• [What you need to do] Repeat exactly the lines below, from the line containing "Lysine still contacted" through the last line, both included. Leave out any pictures.

• [The records]
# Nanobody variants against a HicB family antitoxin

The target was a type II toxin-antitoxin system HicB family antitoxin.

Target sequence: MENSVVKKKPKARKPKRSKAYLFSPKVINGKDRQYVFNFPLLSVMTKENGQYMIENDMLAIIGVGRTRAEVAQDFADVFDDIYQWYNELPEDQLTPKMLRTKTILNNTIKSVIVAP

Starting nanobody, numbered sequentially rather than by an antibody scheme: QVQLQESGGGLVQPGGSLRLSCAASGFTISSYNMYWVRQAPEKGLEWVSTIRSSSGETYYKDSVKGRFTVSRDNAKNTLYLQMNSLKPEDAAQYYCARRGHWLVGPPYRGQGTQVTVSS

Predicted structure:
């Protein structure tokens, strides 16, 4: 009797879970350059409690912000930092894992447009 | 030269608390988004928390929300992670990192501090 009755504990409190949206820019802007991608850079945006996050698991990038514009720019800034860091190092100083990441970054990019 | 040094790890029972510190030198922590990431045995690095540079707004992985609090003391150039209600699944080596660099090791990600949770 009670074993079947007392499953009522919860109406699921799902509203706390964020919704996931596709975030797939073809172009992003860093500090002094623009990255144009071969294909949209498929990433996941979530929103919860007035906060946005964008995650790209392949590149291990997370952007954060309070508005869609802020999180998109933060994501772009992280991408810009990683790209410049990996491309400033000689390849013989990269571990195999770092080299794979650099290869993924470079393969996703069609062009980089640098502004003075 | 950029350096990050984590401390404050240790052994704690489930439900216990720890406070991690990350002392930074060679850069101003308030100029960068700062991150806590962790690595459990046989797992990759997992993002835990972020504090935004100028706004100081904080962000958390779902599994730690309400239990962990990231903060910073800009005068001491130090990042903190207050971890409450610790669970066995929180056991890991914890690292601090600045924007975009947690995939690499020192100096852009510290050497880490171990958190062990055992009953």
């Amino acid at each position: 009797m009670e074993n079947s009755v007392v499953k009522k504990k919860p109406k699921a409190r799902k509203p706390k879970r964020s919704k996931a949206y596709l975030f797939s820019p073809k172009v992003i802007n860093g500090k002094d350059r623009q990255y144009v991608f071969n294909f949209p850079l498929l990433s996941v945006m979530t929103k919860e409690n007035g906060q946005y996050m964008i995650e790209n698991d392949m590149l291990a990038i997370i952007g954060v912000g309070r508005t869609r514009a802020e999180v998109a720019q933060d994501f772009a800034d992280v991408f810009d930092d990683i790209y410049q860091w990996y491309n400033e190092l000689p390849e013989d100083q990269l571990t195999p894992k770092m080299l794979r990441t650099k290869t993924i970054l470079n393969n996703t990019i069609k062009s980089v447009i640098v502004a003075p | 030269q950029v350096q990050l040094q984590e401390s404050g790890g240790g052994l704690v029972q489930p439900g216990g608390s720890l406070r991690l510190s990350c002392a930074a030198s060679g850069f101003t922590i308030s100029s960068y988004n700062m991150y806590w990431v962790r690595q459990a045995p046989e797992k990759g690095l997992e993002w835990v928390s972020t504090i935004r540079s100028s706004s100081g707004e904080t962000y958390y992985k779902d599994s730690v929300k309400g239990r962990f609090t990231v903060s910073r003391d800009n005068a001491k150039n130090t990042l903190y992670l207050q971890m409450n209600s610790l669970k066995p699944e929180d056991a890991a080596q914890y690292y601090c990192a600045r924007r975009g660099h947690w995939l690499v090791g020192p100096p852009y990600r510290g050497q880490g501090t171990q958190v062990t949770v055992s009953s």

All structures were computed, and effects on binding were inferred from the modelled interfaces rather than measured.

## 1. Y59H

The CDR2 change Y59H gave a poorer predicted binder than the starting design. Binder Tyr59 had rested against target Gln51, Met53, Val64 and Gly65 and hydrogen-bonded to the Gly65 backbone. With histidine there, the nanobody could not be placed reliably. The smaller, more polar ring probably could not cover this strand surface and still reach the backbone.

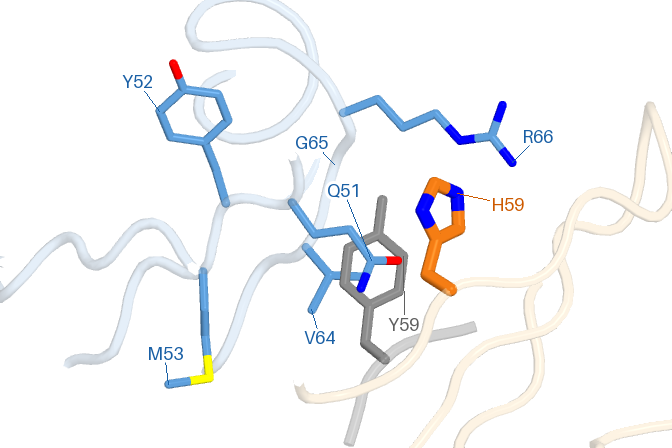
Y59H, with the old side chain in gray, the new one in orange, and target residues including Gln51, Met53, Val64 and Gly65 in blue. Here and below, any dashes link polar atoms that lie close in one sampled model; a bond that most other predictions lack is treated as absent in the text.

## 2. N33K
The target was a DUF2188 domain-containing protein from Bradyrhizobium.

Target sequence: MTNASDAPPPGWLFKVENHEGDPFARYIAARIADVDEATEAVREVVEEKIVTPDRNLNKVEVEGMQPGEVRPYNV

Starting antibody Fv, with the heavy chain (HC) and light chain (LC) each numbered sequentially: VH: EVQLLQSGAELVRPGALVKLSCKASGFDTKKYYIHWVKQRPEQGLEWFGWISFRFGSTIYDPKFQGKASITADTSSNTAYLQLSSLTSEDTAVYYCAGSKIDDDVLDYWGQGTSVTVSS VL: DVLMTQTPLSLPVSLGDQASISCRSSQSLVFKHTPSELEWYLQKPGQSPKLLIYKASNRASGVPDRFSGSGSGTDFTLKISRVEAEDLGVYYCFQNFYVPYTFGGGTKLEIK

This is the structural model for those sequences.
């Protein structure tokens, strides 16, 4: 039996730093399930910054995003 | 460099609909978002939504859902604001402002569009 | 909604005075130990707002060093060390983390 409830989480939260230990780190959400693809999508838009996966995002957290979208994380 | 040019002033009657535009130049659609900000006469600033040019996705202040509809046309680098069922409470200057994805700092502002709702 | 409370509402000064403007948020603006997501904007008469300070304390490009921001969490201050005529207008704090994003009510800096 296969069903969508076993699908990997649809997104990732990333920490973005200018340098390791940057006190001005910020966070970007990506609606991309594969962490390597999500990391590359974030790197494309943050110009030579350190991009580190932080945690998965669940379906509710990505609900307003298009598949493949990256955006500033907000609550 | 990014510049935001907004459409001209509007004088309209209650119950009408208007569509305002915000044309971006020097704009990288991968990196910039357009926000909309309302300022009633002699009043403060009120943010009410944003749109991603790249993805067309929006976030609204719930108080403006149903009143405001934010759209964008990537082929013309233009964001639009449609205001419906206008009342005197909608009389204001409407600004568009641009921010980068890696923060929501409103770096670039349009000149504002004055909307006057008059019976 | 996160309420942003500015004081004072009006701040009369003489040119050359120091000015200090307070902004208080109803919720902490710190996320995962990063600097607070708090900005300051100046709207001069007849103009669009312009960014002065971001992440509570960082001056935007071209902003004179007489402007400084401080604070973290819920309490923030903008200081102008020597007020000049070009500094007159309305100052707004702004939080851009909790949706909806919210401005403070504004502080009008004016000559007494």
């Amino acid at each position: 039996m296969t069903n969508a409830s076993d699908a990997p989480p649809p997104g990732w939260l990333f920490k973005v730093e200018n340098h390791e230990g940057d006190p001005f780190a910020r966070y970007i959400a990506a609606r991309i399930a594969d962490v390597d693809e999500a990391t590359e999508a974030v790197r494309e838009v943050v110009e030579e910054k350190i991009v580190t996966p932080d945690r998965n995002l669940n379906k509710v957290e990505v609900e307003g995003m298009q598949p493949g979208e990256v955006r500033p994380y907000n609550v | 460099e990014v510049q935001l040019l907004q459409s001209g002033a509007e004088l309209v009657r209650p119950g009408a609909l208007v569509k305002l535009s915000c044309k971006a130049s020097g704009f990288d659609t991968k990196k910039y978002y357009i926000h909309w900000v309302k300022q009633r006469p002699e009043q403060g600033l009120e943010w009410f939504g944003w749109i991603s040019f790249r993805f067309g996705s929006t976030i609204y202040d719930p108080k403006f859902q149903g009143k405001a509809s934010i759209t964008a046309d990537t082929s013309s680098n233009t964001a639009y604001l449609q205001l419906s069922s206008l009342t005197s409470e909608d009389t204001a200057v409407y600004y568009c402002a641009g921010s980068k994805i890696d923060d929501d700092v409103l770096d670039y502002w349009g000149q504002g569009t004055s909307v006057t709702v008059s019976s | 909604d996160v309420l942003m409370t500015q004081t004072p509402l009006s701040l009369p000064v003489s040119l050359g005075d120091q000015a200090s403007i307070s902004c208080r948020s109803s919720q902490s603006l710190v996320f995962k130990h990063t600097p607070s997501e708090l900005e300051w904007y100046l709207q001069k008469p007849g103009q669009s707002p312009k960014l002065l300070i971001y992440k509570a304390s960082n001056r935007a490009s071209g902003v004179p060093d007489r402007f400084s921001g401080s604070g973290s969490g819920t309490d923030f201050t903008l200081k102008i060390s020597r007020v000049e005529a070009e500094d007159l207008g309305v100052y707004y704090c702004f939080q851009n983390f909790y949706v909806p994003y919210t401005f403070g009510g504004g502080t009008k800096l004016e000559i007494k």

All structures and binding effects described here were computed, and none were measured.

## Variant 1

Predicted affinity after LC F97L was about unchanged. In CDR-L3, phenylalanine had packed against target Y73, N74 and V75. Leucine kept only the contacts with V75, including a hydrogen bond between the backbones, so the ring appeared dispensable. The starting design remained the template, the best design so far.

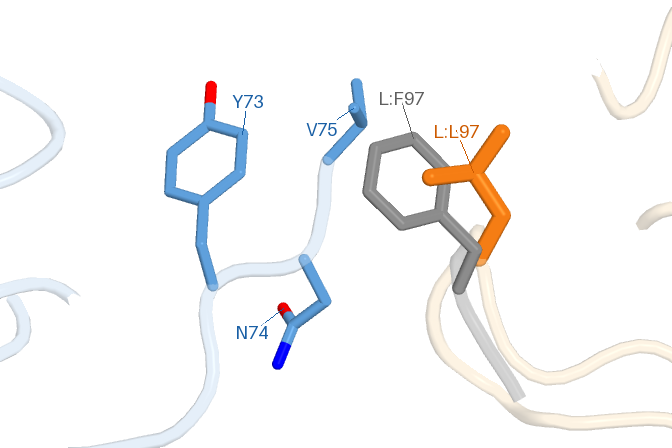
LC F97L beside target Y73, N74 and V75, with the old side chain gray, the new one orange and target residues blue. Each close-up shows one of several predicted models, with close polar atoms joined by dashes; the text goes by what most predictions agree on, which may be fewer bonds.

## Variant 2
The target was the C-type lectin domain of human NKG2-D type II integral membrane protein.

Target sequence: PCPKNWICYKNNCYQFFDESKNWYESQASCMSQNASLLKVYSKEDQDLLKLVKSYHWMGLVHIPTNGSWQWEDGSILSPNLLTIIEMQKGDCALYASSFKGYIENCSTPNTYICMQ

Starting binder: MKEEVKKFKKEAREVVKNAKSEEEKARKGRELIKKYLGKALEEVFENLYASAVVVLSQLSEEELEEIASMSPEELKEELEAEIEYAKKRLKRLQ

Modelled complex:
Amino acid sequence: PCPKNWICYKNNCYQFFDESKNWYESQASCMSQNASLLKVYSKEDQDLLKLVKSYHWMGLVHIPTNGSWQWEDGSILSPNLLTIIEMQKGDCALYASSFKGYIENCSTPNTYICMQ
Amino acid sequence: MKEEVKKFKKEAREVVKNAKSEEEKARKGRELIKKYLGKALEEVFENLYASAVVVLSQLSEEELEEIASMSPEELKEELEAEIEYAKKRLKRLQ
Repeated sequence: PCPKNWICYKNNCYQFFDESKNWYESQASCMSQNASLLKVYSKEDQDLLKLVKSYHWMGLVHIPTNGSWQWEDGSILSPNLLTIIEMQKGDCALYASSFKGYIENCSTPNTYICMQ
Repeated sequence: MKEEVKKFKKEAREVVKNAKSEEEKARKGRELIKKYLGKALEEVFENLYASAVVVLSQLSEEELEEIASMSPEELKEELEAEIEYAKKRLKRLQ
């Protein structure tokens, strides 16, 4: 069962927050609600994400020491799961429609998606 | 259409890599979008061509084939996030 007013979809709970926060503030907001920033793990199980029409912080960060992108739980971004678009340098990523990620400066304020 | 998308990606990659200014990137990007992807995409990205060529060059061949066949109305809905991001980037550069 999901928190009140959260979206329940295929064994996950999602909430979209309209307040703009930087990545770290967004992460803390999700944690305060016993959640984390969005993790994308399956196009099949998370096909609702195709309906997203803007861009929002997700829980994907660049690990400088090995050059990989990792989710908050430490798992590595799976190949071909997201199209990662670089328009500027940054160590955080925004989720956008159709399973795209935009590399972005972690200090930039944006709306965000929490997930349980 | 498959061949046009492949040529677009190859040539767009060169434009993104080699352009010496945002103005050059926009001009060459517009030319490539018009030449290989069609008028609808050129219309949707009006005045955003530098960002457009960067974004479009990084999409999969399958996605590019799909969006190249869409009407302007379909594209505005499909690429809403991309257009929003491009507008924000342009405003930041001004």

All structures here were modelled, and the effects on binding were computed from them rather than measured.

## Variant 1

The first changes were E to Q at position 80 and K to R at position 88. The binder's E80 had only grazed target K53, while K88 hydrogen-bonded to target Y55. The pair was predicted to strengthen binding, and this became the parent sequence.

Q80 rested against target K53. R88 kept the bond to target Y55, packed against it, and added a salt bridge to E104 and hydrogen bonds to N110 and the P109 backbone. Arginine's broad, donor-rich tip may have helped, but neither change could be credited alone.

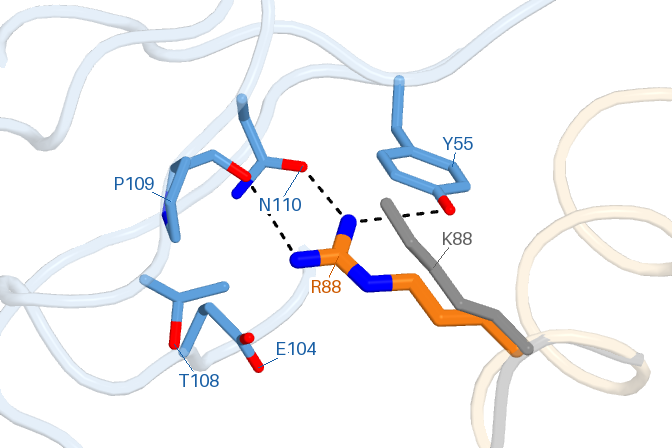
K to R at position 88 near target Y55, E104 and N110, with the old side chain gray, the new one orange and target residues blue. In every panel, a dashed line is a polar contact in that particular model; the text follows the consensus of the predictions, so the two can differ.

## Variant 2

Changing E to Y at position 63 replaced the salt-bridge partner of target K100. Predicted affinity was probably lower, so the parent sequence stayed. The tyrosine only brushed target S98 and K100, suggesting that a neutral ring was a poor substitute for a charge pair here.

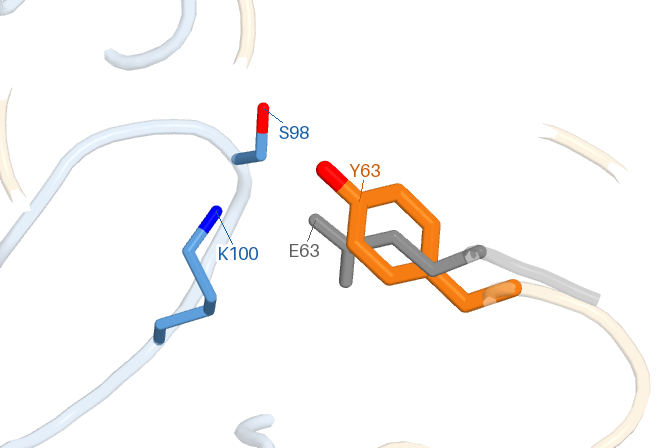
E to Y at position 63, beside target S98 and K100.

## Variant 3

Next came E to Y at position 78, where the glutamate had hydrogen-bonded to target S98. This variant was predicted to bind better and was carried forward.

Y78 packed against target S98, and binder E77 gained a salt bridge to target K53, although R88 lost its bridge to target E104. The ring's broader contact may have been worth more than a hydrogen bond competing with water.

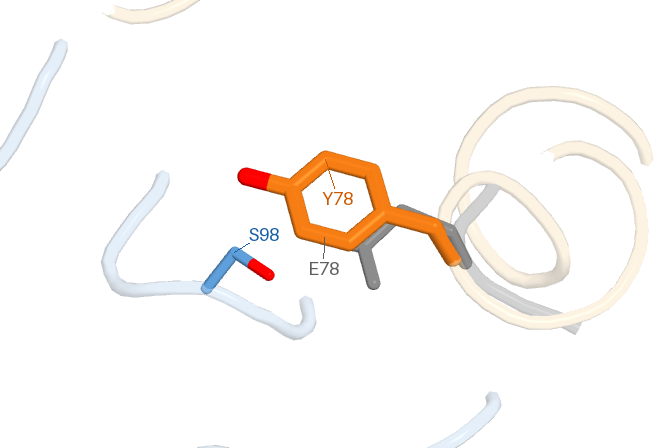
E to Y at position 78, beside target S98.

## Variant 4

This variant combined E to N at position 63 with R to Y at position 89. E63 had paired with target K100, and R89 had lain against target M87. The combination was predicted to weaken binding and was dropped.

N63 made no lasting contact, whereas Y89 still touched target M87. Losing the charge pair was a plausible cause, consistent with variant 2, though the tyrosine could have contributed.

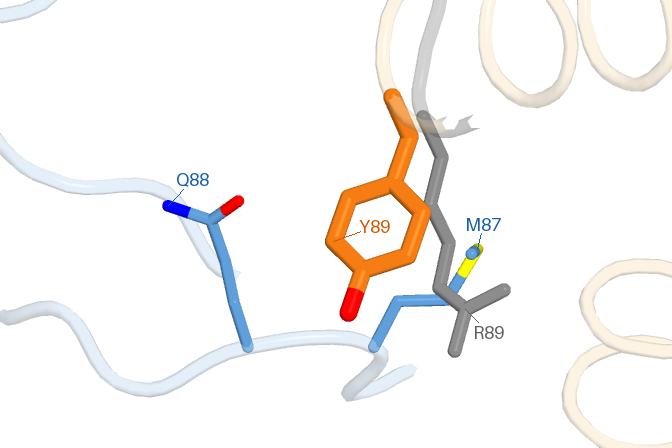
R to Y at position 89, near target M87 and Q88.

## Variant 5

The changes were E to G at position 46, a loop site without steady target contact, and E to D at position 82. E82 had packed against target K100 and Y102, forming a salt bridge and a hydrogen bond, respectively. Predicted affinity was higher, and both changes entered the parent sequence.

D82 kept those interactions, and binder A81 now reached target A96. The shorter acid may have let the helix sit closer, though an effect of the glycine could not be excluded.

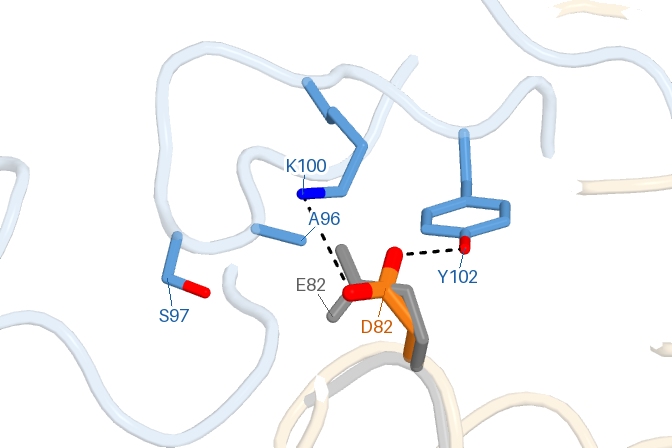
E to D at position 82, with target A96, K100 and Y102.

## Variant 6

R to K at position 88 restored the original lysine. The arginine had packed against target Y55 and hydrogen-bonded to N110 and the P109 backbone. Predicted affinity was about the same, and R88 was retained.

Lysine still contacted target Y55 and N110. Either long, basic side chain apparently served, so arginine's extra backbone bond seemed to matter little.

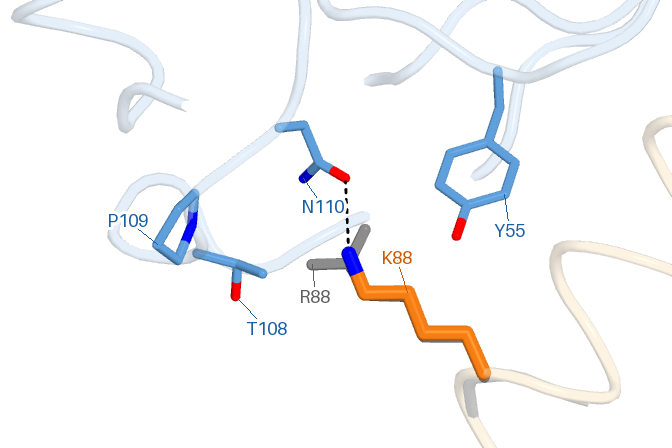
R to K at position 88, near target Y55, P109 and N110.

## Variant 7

• [Response to the exercise]
Lysine still contacted target Y55 and N110. Either long, basic side chain apparently served, so arginine's extra backbone bond seemed to matter little.

R to K at position 88, near target Y55, P109 and N110.

## Variant 7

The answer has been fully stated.